Гайдар сокрушенно качает головой, захлопывает тетрадь, зажимает ее под мышкой — на пень или на землю никогда не клал — и принимается за еду.
Съел он, верно, меньше половины. Похвалил. Сказал, что гречневая каша — это хорошо, она придает много силы.
Но по тому, как он медленно, без удовольствия ел, по тому, как он со мной говорил, я видела: Гайдар ни на минуту не оставляет работы. Мыслями он весь в своей книге. И даже кашу похвалил только для того, чтобы я от него отвязалась.

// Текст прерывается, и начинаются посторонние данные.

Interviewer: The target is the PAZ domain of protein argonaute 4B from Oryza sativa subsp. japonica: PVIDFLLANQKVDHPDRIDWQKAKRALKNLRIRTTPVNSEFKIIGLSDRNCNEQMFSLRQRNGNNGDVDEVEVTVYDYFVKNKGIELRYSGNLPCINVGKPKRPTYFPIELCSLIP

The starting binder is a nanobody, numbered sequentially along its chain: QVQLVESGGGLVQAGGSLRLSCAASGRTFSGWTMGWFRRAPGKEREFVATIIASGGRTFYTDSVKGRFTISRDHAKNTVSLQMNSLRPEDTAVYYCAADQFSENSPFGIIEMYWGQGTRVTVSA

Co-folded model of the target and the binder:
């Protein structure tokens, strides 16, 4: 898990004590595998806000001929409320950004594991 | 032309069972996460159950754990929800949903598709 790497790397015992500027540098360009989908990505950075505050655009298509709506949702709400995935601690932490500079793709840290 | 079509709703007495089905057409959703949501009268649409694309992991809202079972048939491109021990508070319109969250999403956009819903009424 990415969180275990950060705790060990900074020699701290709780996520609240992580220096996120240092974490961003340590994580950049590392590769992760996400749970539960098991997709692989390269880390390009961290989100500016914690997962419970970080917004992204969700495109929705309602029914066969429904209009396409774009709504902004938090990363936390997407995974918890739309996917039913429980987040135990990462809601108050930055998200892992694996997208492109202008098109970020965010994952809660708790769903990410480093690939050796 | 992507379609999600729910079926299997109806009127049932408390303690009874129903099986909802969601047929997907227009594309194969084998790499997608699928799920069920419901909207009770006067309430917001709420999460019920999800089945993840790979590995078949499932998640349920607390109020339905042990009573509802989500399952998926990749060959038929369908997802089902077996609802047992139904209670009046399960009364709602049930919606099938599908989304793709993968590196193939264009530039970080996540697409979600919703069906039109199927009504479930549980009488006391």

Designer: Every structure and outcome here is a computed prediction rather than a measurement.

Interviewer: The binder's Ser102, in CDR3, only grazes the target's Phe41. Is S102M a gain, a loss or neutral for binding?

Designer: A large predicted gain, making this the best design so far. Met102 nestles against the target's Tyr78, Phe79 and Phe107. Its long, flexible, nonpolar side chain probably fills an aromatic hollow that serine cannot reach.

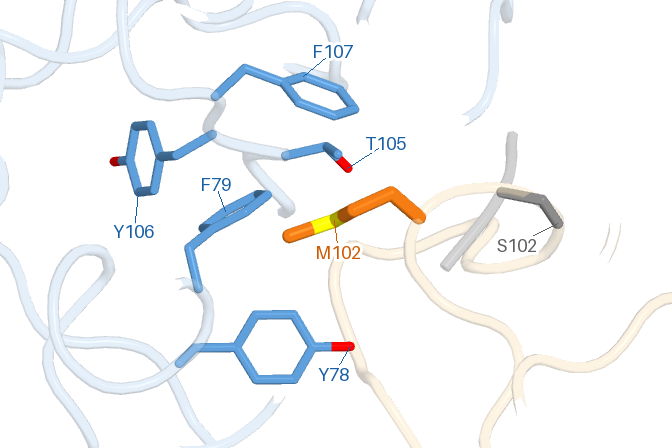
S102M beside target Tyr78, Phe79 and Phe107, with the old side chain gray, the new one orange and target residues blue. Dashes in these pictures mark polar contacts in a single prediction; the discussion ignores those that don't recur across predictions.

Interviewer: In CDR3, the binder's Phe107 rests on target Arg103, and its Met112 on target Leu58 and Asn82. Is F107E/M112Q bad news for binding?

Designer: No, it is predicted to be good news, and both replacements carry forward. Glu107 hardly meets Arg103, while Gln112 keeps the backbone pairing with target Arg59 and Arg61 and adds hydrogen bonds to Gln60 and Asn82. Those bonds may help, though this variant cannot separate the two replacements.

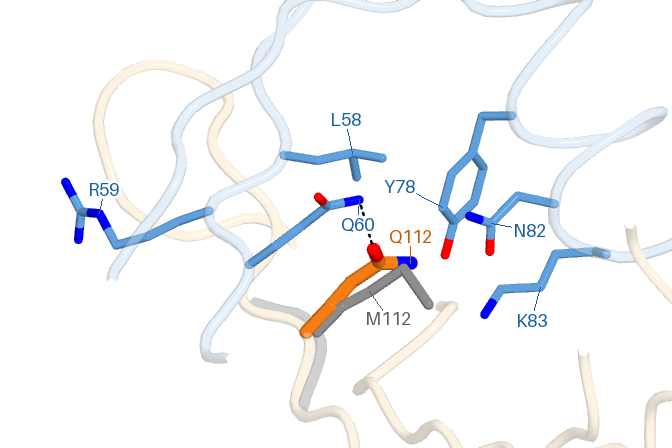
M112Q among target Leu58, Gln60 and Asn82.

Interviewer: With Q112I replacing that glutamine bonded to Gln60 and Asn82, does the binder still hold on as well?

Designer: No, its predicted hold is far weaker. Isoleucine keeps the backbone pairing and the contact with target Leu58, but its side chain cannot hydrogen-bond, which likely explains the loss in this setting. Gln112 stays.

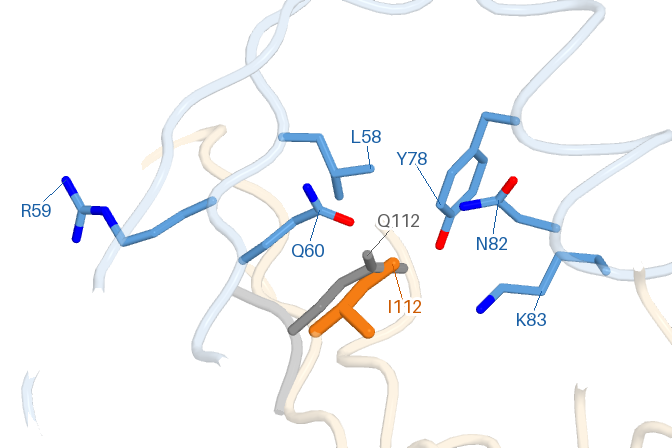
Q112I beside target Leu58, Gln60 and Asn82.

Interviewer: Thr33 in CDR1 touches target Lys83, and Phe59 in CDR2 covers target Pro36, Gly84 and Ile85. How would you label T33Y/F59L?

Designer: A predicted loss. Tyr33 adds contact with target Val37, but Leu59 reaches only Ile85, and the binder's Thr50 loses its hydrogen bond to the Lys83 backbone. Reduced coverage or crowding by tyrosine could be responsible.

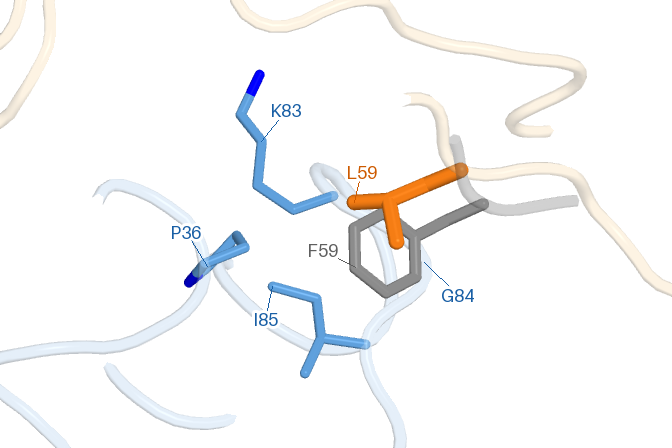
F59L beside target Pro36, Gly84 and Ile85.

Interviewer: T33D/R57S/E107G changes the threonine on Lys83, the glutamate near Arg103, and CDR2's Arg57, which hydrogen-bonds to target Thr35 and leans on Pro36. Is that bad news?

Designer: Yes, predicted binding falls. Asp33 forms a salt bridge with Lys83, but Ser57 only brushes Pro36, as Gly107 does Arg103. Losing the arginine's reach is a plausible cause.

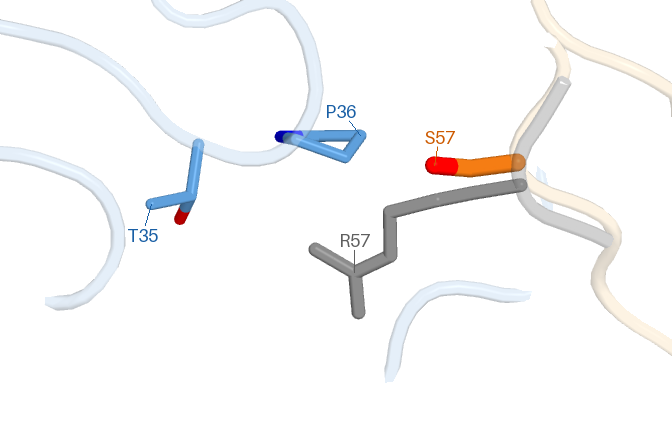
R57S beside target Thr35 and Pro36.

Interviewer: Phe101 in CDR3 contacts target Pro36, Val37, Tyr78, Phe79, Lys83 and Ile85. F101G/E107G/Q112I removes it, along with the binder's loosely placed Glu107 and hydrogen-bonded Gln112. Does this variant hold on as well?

А мне ведь надо напоить его еще чаем. А чай у нас был особый — из терновника, против желудочных болезней: жили-то на болоте. Болотной водой умывались, болотной водой посуду мыли. А что делать?
И потому заведен был такой порядок: выпить каждому человеку не меньше двух стаканов лечебного нашего чаю.
Я снова к Гайдару, а он:
— Ну, что опять случилось? Кашу-то я ведь уже съел?
— Чаю, — говорю, — пожалуйста, выпейте.
— Ну, чай такая вещь, что можно пить, а можно не пить.
— Нет, — отвечаю я ему, — не пить нельзя. Это же чай из терновника. Это же медикамент.
Он наклонил голову к плечу, прищурился.
— Знаешь, маленькая, одни лечатся медикаментами, другие — самообладанием. Если нет самообладания, то не помогут и медикаменты.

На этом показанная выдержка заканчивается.